[Collected data]
::::::::

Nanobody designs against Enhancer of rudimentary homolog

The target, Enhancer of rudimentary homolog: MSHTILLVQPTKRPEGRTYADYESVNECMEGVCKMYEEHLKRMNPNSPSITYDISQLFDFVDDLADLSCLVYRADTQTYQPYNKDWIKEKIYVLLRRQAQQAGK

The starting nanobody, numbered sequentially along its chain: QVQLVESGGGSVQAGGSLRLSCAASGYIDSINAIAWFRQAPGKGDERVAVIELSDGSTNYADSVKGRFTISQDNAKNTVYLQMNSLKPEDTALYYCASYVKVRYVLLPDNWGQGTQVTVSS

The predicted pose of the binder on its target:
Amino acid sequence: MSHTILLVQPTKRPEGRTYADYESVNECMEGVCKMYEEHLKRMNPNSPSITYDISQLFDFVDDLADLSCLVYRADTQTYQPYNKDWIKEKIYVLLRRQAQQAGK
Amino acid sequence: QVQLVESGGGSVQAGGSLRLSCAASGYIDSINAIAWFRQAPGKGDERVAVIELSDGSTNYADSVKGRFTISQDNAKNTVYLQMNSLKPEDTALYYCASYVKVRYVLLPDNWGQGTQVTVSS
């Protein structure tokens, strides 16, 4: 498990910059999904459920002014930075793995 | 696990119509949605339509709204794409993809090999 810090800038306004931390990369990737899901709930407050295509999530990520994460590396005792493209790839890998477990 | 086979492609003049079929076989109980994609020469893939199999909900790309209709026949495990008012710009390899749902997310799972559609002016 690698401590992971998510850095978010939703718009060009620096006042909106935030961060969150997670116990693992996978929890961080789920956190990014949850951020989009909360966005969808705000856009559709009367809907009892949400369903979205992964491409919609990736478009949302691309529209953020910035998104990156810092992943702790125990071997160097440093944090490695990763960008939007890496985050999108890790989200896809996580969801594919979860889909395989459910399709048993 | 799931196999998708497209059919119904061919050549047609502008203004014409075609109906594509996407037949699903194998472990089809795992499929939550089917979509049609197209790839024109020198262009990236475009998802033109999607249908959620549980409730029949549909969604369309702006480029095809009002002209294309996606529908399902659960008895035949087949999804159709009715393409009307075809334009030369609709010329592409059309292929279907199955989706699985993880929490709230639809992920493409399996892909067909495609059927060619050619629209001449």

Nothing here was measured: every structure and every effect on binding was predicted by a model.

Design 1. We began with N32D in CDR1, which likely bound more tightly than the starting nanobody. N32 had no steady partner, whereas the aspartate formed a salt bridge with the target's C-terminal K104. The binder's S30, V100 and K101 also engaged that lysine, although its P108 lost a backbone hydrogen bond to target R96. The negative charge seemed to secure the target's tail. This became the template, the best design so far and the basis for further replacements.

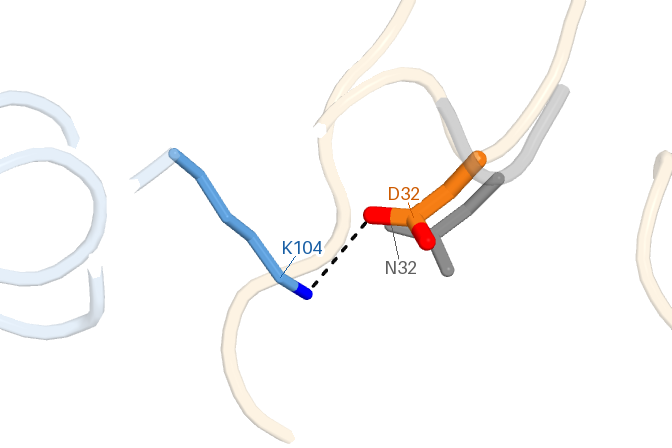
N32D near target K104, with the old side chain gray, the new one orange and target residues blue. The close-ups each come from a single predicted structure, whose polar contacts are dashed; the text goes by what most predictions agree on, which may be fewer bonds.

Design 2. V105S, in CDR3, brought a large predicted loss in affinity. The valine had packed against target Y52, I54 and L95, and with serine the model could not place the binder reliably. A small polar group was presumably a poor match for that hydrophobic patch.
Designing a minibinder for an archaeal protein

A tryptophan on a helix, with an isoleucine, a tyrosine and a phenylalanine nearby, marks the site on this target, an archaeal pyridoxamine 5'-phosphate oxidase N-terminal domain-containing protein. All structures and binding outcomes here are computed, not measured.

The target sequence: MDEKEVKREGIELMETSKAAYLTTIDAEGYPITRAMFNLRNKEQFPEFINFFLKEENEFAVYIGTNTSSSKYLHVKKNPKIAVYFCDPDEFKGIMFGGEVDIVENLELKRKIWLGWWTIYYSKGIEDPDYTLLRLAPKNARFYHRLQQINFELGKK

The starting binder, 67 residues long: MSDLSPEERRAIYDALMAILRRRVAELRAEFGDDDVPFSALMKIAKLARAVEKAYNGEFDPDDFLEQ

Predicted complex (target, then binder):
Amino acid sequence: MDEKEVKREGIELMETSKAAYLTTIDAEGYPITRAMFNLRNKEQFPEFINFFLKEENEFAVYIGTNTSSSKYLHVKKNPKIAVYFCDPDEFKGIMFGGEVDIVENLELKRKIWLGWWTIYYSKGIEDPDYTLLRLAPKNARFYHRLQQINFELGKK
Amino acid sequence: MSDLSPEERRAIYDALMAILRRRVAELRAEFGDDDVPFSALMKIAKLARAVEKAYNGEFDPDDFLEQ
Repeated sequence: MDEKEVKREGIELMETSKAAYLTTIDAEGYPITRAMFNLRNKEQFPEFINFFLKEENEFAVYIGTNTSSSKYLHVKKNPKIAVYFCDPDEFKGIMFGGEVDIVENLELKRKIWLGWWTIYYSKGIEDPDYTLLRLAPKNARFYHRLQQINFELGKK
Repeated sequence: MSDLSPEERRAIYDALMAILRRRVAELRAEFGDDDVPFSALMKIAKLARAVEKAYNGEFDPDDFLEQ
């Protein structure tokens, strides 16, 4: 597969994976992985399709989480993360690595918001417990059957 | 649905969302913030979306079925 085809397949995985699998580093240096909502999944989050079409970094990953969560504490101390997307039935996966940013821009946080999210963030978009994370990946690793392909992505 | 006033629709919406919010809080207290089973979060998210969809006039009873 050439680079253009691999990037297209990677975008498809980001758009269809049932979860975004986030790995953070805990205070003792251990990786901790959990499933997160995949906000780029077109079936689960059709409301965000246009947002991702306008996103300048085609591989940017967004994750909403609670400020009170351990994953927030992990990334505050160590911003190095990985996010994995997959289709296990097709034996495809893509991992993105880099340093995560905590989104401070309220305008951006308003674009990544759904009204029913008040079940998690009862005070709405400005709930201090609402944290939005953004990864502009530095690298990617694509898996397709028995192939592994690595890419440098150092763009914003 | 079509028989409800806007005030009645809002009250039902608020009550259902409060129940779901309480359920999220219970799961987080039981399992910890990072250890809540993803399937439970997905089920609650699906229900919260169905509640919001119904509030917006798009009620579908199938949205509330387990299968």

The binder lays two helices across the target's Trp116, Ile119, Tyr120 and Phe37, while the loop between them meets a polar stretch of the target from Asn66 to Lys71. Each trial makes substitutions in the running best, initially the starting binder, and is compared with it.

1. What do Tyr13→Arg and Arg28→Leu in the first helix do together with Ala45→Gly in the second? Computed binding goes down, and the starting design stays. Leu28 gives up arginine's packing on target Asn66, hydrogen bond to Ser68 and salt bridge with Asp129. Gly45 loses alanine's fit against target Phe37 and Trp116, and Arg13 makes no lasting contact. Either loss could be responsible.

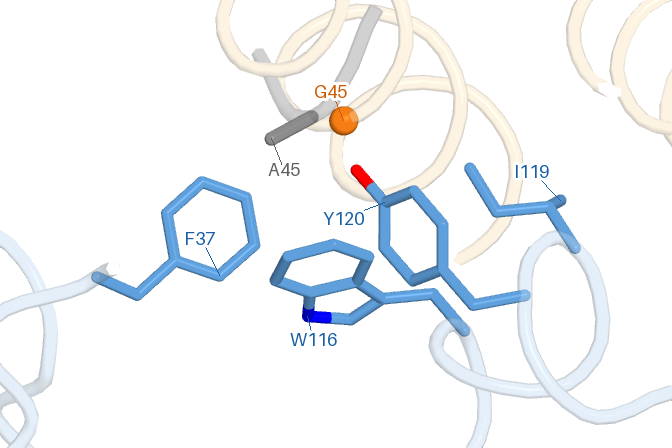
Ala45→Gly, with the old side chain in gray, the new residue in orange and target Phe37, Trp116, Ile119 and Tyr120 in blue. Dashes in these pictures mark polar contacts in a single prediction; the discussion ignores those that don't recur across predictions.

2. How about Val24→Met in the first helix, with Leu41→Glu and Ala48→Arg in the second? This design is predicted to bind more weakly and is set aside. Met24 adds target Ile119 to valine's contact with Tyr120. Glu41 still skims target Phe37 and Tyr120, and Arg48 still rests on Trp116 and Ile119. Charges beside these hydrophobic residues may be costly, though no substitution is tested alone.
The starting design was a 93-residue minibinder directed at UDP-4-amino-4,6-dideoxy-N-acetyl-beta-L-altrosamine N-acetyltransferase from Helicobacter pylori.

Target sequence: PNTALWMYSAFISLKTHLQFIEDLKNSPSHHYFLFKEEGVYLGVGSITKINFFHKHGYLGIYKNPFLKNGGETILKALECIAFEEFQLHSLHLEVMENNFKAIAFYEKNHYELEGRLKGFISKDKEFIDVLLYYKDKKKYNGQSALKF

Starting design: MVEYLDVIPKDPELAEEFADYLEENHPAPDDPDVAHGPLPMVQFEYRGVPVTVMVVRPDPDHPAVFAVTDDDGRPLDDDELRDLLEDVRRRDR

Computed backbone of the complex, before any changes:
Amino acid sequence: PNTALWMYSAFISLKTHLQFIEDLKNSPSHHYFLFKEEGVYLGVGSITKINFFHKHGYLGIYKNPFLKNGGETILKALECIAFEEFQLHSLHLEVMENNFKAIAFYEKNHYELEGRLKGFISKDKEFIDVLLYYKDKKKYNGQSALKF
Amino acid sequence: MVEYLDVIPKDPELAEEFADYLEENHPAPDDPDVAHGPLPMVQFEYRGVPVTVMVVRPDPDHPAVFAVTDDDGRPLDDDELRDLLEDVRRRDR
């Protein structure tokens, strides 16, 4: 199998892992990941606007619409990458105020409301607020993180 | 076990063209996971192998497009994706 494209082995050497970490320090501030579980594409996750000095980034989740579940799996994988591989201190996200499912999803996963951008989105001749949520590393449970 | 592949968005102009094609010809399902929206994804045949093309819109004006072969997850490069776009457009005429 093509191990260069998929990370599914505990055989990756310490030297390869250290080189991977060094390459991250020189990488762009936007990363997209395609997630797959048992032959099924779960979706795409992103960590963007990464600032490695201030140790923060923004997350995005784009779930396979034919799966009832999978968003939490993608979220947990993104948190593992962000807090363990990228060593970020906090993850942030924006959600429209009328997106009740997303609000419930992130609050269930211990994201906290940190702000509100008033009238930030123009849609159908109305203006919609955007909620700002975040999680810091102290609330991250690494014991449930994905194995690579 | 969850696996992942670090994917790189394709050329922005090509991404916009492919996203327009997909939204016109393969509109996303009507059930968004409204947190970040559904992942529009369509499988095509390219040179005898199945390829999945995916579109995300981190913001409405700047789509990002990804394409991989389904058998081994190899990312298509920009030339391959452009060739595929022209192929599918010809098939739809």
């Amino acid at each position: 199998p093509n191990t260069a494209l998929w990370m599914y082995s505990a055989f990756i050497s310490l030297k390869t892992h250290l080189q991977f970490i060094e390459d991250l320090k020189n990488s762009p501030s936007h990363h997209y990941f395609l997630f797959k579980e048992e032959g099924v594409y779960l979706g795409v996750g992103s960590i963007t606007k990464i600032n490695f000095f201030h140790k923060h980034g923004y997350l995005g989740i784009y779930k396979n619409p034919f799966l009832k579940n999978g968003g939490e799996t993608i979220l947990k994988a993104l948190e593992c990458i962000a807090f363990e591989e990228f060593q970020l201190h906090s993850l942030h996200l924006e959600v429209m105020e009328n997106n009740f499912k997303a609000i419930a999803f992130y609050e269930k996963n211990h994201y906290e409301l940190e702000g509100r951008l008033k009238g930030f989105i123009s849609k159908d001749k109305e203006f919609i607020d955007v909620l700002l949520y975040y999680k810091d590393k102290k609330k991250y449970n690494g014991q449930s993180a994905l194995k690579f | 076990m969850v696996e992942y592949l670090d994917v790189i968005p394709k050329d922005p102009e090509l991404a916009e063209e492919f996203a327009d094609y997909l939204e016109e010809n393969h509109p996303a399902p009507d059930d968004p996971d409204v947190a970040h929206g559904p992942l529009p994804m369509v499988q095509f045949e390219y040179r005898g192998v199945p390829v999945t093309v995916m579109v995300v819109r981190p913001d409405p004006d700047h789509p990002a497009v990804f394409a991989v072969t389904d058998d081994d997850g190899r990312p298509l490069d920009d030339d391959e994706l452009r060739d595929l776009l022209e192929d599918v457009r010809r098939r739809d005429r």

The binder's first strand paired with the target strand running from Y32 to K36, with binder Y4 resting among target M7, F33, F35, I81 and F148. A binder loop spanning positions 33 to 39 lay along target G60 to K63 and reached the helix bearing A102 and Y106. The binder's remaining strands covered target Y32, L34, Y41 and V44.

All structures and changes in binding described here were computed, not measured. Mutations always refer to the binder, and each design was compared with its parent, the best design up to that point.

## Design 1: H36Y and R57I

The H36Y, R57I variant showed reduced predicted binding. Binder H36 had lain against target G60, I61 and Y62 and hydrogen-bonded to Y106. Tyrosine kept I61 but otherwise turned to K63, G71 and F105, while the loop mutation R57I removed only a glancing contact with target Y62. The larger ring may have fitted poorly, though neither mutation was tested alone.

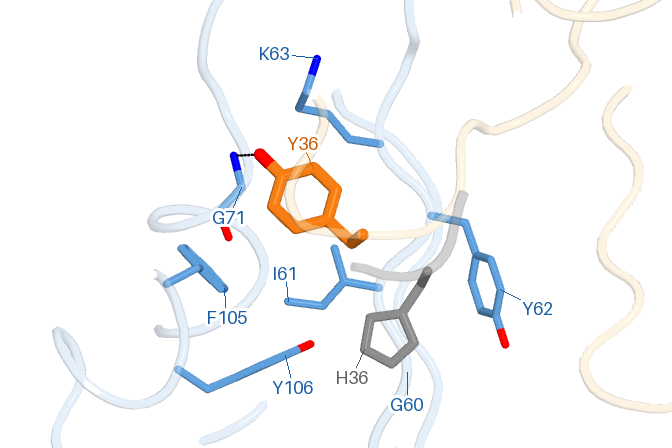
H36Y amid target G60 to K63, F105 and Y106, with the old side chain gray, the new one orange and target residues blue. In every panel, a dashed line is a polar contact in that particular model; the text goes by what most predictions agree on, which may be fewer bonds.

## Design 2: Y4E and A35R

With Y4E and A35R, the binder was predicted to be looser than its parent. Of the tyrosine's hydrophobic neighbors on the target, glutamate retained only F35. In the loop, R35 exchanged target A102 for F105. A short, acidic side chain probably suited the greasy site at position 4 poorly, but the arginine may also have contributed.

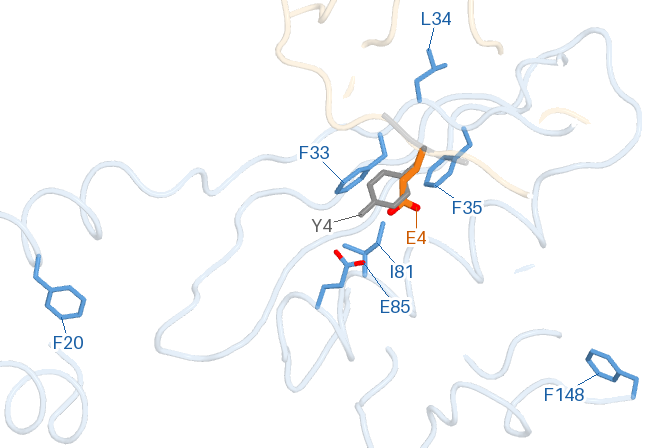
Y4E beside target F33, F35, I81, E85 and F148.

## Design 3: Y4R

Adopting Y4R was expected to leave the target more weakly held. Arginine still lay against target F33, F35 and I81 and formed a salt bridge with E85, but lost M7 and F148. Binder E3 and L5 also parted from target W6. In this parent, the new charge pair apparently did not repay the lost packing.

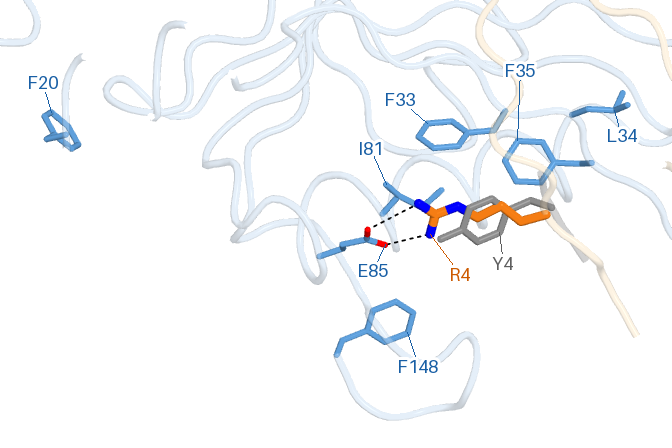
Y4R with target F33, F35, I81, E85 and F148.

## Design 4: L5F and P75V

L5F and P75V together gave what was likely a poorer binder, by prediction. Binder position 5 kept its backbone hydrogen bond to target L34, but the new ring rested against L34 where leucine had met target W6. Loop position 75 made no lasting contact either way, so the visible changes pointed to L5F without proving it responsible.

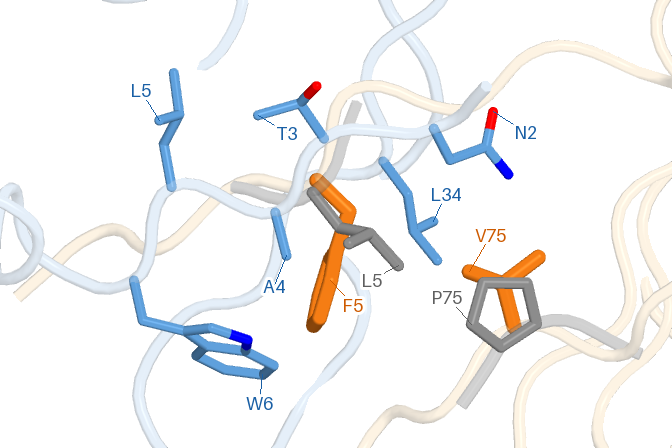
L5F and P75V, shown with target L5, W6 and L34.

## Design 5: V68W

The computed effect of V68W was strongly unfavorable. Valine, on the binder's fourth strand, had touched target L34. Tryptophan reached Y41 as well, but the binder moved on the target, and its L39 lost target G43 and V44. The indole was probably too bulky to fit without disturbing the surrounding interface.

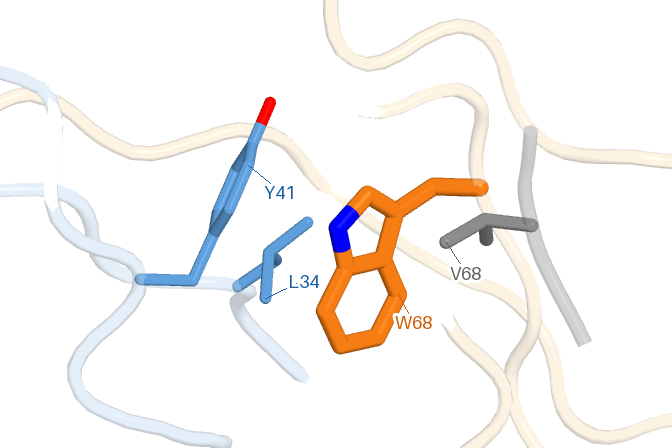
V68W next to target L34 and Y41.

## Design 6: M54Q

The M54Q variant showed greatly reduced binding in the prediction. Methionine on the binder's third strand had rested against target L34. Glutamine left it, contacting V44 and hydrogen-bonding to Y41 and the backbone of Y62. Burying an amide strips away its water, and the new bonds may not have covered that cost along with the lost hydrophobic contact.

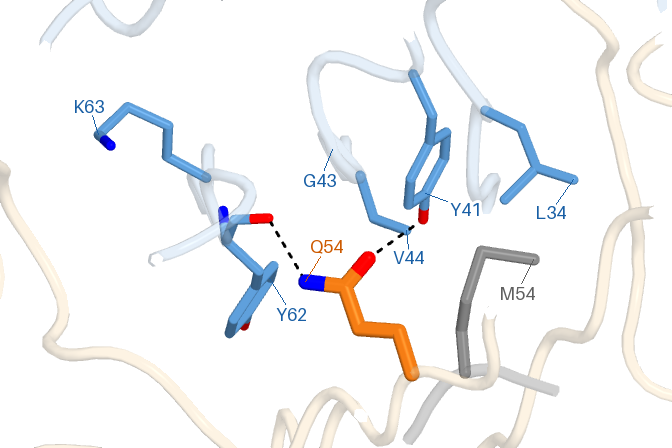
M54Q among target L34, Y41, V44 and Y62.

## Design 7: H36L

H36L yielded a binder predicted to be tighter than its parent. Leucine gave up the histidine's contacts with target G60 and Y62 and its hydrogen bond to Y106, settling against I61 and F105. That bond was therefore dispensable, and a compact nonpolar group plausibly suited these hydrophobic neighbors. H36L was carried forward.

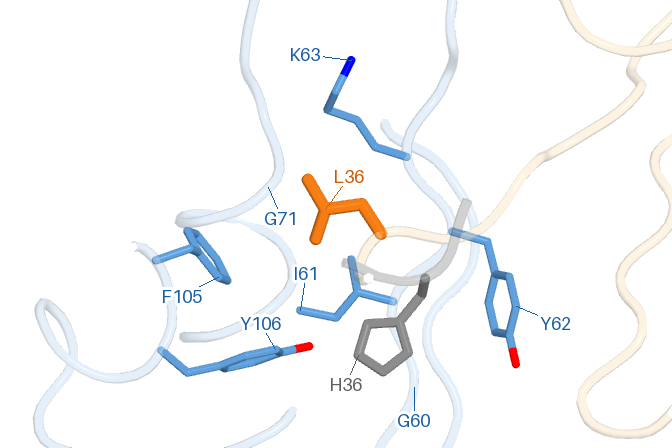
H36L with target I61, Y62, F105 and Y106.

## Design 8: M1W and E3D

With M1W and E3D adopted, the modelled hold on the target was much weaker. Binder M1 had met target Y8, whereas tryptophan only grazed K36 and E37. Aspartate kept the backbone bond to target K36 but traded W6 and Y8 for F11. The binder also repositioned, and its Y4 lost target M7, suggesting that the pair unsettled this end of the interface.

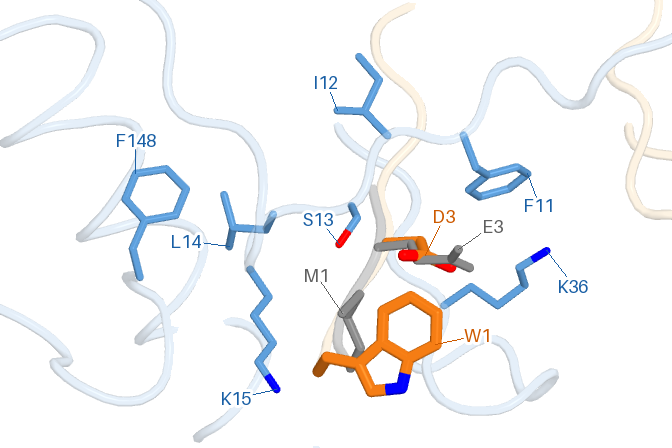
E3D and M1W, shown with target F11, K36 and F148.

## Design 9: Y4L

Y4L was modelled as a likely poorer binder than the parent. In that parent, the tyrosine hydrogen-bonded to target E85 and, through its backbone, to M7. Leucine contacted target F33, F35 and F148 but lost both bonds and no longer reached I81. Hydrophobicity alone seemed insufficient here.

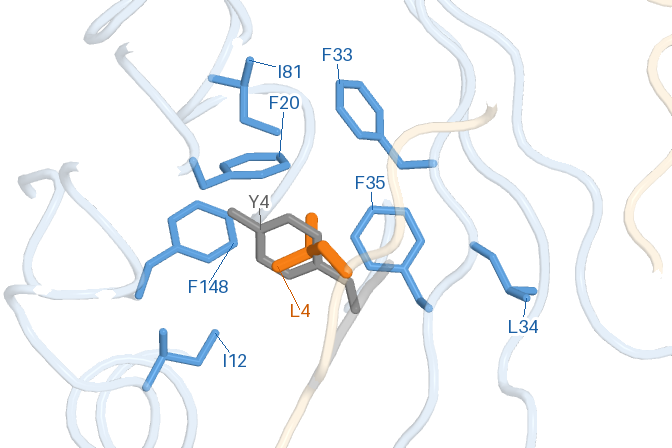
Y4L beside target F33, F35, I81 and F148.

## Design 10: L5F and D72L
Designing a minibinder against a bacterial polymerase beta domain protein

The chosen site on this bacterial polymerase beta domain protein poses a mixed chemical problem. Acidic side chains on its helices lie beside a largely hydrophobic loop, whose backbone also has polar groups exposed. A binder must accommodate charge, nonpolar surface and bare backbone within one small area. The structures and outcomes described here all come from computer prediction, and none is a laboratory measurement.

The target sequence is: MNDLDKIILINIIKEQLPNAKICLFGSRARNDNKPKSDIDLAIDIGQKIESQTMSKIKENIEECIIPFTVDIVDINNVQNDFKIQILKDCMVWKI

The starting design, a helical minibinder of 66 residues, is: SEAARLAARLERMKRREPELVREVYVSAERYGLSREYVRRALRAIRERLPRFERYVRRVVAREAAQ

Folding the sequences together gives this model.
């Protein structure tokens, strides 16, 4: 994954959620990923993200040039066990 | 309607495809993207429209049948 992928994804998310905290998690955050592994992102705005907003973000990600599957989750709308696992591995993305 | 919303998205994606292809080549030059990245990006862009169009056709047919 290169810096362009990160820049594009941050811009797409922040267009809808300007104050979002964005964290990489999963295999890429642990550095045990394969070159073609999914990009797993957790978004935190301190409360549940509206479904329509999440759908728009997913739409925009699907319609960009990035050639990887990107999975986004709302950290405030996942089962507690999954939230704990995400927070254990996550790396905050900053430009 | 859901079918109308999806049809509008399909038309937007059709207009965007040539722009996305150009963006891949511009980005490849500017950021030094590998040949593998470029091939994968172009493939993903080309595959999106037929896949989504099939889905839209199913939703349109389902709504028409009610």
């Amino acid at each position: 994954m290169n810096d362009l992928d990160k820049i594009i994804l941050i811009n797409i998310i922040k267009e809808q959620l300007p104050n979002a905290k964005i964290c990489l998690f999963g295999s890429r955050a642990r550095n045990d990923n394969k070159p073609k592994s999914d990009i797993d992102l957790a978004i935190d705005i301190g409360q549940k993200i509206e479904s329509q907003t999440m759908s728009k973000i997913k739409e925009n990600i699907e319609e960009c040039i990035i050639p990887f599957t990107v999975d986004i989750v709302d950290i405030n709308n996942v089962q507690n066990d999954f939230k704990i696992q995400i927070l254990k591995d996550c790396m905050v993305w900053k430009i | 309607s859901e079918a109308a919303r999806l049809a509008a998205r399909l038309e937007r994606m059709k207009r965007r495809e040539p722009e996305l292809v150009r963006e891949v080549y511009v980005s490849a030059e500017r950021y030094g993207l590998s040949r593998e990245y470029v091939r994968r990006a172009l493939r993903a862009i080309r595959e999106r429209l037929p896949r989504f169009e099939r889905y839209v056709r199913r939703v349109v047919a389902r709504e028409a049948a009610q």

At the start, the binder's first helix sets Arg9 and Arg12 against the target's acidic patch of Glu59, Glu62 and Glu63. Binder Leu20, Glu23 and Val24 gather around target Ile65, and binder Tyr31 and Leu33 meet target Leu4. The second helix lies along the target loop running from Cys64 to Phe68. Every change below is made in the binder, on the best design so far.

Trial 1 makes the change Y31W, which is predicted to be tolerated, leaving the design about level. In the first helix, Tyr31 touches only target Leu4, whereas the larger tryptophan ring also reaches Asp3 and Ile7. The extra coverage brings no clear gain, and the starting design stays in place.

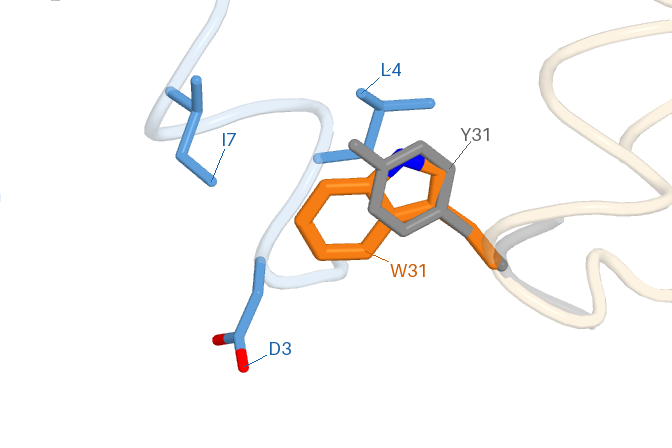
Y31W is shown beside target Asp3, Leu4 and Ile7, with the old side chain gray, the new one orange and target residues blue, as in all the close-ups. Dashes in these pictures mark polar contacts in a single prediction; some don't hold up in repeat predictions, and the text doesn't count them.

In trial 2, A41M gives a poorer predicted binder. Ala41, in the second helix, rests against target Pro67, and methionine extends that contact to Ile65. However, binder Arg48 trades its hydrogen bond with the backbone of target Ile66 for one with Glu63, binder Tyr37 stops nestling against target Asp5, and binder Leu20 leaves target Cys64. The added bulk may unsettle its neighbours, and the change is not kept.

::::::::

• _What to do_
Print, exactly, each line above from the one with "## Design 9: Y4L" to the one with "Folding the sequences", end lines included. Leave pictures out of it.

• _Response to the task_
## Design 9: Y4L

Y4L was modelled as a likely poorer binder than the parent. In that parent, the tyrosine hydrogen-bonded to target E85 and, through its backbone, to M7. Leucine contacted target F33, F35 and F148 but lost both bonds and no longer reached I81. Hydrophobicity alone seemed insufficient here.

Y4L beside target F33, F35, I81 and F148.

## Design 10: L5F and D72L
Designing a minibinder against a bacterial polymerase beta domain protein

The chosen site on this bacterial polymerase beta domain protein poses a mixed chemical problem. Acidic side chains on its helices lie beside a largely hydrophobic loop, whose backbone also has polar groups exposed. A binder must accommodate charge, nonpolar surface and bare backbone within one small area. The structures and outcomes described here all come from computer prediction, and none is a laboratory measurement.

The target sequence is: MNDLDKIILINIIKEQLPNAKICLFGSRARNDNKPKSDIDLAIDIGQKIESQTMSKIKENIEECIIPFTVDIVDINNVQNDFKIQILKDCMVWKI

The starting design, a helical minibinder of 66 residues, is: SEAARLAARLERMKRREPELVREVYVSAERYGLSREYVRRALRAIRERLPRFERYVRRVVAREAAQ

Folding the sequences together gives this model.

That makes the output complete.